PROBLEM: The answer must be a single number: how many lines in the entries hold the string "Glycine".

*** Begin section ***

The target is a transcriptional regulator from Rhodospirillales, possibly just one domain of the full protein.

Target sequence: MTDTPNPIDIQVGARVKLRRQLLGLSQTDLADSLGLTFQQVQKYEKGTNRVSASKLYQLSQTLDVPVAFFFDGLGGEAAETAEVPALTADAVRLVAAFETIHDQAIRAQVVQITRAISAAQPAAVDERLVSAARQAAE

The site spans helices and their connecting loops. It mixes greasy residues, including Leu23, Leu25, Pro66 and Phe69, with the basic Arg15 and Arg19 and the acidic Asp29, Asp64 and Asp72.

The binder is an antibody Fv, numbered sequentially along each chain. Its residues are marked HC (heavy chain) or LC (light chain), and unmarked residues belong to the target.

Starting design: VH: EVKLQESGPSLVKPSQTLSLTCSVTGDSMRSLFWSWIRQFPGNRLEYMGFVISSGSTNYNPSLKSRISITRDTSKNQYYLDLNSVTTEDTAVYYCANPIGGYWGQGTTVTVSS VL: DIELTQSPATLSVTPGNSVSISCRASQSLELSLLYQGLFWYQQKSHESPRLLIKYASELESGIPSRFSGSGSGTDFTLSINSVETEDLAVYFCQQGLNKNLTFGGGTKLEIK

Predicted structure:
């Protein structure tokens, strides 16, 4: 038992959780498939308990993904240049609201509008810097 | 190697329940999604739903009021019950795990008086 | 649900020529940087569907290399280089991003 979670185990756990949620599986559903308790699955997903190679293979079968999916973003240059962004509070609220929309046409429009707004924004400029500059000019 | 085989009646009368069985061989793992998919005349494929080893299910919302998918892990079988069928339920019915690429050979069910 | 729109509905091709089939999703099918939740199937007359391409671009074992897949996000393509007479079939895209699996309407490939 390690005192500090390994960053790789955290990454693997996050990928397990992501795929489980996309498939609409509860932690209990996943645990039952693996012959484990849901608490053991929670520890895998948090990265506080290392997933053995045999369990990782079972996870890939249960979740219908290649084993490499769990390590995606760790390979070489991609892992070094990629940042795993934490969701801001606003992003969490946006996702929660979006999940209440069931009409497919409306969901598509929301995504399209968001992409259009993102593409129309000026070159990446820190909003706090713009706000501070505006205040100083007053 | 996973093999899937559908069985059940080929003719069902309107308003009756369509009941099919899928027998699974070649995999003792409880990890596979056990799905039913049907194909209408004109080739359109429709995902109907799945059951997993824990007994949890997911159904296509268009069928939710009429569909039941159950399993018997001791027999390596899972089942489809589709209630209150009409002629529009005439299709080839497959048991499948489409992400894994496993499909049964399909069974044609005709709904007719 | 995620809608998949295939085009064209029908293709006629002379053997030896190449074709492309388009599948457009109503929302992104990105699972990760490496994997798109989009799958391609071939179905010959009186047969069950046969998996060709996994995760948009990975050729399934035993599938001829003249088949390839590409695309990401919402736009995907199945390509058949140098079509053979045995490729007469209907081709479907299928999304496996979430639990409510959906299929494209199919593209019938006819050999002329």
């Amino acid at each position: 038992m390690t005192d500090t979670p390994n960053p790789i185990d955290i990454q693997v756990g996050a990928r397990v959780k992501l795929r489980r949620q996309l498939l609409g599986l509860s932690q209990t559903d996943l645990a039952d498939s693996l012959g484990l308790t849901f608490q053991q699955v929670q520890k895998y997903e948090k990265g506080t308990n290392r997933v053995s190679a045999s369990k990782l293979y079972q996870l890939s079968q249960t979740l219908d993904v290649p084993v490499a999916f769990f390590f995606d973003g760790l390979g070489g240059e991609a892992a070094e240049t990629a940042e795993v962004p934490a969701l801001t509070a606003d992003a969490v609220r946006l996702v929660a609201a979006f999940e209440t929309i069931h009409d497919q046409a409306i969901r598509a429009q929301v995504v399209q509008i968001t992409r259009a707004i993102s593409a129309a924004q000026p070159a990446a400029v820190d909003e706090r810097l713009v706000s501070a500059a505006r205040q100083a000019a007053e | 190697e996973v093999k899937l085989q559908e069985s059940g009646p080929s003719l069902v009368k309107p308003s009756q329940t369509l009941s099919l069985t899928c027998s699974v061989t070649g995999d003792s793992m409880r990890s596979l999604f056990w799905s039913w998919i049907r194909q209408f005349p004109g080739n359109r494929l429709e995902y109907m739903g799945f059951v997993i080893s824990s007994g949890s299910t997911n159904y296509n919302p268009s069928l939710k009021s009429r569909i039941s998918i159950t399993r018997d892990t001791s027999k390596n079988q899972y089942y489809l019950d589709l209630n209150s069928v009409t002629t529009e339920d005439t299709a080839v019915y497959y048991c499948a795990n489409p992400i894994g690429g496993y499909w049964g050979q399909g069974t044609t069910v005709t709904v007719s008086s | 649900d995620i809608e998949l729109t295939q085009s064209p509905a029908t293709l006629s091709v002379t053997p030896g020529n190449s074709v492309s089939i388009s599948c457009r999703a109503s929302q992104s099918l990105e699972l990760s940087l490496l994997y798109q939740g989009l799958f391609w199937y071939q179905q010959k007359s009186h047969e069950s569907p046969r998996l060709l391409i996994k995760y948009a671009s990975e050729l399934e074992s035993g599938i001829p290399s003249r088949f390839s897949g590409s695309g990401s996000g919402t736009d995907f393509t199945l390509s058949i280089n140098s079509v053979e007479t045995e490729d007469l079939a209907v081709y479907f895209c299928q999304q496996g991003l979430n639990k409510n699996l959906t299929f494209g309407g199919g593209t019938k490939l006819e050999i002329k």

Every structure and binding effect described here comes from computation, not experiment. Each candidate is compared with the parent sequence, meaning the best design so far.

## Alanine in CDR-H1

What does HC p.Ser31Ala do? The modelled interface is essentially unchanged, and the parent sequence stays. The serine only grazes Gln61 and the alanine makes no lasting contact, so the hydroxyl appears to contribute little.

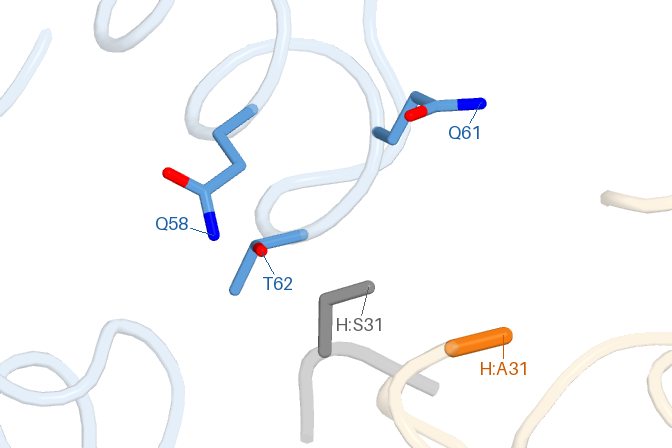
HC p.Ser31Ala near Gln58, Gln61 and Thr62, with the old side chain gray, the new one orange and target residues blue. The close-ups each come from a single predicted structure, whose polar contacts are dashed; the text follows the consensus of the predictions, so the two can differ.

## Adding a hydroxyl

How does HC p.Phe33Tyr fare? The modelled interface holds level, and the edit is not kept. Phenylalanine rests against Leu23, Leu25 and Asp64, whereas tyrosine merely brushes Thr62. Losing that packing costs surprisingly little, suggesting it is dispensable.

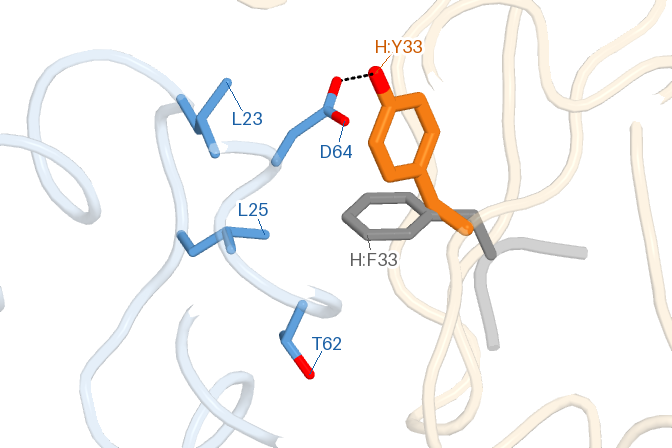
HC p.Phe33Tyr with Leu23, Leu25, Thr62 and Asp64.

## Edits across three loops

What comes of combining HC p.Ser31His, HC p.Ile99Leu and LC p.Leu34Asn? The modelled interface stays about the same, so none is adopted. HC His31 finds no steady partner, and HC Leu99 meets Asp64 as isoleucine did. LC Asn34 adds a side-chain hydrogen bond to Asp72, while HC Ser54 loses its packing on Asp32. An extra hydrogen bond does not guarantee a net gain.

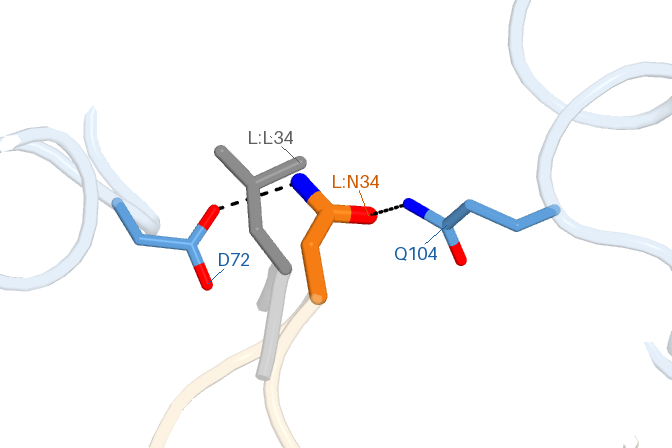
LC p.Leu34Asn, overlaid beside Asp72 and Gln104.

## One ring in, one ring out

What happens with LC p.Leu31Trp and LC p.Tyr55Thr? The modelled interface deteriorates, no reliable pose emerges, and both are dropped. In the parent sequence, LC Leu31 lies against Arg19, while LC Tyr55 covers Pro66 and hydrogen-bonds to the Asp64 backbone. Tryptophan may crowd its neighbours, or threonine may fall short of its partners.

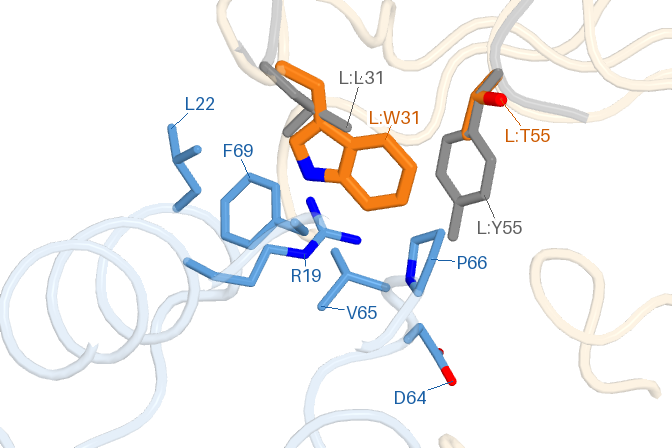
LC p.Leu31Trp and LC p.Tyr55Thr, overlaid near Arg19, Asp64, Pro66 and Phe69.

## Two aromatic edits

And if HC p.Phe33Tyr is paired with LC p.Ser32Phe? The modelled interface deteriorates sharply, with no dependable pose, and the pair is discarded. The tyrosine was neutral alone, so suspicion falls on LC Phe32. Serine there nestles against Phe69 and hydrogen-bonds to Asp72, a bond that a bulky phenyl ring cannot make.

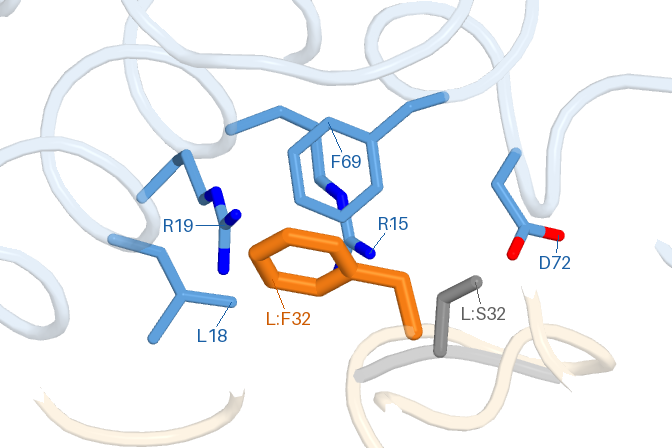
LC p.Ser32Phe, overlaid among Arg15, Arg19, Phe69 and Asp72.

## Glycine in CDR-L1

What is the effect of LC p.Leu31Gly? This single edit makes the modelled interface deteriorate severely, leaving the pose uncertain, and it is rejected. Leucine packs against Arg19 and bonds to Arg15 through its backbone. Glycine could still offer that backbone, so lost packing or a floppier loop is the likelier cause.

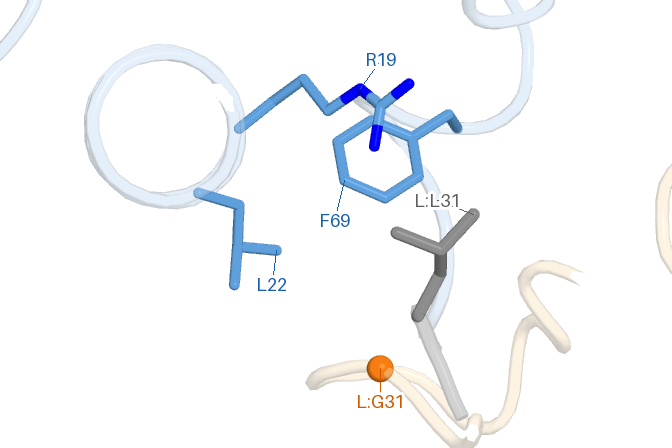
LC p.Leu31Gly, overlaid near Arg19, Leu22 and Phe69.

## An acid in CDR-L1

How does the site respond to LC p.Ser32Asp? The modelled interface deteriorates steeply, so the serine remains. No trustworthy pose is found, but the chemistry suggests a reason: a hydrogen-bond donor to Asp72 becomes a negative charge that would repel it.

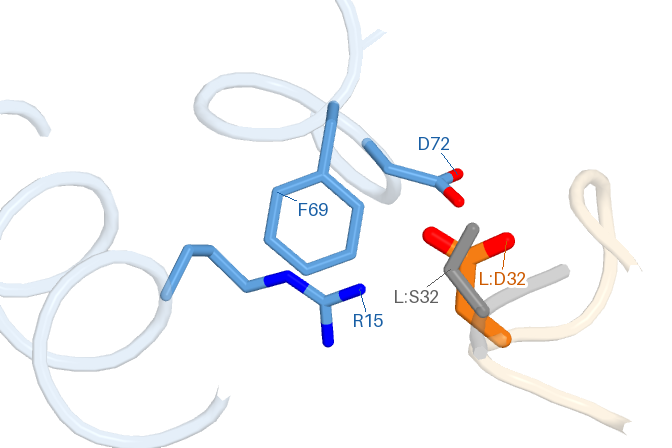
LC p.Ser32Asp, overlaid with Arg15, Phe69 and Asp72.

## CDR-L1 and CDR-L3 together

*** End section ***

EXPECTED ANSWER: 2